> **Stored records**:
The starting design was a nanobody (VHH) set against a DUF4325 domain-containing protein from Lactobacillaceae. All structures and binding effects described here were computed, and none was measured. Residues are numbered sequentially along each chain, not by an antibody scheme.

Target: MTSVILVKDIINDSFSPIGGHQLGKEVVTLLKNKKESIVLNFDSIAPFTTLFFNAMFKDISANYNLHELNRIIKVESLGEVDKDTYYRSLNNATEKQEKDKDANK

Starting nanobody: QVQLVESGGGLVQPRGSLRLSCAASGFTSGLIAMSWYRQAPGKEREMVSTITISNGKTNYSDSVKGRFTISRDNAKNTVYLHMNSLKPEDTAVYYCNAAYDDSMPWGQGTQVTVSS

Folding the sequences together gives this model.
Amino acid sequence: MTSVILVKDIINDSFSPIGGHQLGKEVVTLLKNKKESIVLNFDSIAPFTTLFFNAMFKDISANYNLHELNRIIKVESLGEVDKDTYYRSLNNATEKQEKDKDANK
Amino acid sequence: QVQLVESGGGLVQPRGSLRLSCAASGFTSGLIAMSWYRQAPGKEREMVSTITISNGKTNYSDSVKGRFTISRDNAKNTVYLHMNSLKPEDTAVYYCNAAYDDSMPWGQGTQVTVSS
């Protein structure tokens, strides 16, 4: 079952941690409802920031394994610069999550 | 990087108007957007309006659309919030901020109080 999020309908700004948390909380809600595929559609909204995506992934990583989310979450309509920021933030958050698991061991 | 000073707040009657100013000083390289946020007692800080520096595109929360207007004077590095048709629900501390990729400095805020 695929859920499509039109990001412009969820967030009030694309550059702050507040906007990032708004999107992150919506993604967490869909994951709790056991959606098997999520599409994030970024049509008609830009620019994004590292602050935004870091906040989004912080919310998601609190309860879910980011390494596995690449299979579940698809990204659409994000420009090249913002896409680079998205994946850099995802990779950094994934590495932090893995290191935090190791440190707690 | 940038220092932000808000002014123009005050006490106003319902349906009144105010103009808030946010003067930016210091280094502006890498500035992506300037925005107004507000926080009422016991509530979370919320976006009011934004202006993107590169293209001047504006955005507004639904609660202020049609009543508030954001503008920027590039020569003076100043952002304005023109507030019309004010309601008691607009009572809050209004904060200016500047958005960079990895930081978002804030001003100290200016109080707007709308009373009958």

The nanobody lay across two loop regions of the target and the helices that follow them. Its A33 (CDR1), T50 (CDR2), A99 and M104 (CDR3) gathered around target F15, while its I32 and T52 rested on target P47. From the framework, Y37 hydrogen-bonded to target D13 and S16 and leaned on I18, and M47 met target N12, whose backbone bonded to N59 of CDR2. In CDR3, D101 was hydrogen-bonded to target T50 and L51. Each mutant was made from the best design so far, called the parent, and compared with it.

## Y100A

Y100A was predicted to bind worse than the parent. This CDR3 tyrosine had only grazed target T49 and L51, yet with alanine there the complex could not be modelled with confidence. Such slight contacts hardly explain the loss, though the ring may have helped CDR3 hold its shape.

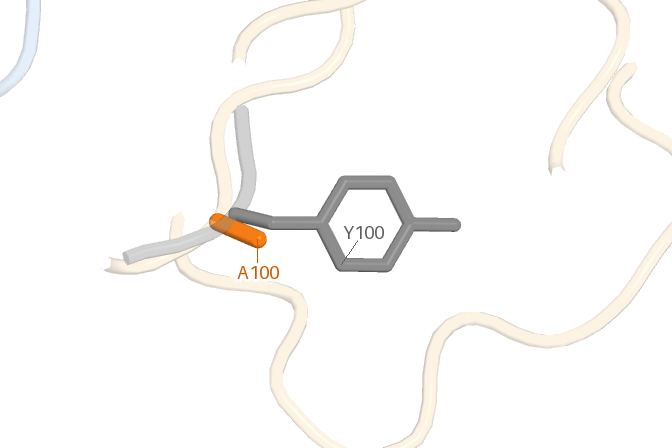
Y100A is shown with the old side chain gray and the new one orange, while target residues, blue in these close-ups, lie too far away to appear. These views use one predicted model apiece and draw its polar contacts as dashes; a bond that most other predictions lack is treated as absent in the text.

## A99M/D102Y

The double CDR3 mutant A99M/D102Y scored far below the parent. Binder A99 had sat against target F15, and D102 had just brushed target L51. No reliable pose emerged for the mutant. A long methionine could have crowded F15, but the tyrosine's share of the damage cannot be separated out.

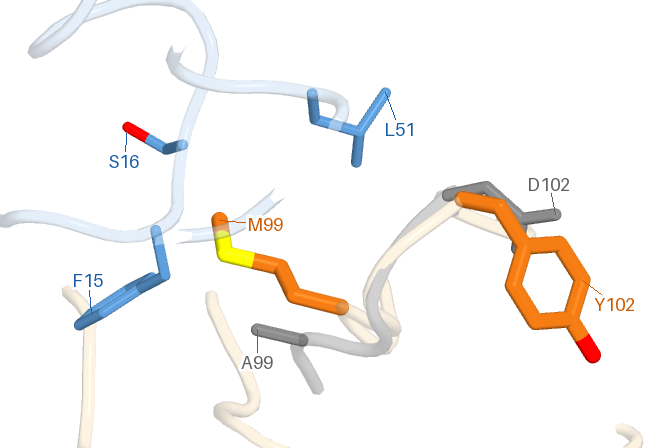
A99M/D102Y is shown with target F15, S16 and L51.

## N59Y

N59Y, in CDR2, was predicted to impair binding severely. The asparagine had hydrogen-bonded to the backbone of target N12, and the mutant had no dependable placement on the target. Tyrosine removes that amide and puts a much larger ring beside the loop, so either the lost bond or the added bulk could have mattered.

> **What to work on**:
Give back exactly the lines above that run from the one with "The nanobody lay" to the one with "## A99M/D102Y", including both, with the pictures left out.

> **Answer box**:
The nanobody lay across two loop regions of the target and the helices that follow them. Its A33 (CDR1), T50 (CDR2), A99 and M104 (CDR3) gathered around target F15, while its I32 and T52 rested on target P47. From the framework, Y37 hydrogen-bonded to target D13 and S16 and leaned on I18, and M47 met target N12, whose backbone bonded to N59 of CDR2. In CDR3, D101 was hydrogen-bonded to target T50 and L51. Each mutant was made from the best design so far, called the parent, and compared with it.

## Y100A

Y100A was predicted to bind worse than the parent. This CDR3 tyrosine had only grazed target T49 and L51, yet with alanine there the complex could not be modelled with confidence. Such slight contacts hardly explain the loss, though the ring may have helped CDR3 hold its shape.

Y100A is shown with the old side chain gray and the new one orange, while target residues, blue in these close-ups, lie too far away to appear. These views use one predicted model apiece and draw its polar contacts as dashes; a bond that most other predictions lack is treated as absent in the text.

## A99M/D102Y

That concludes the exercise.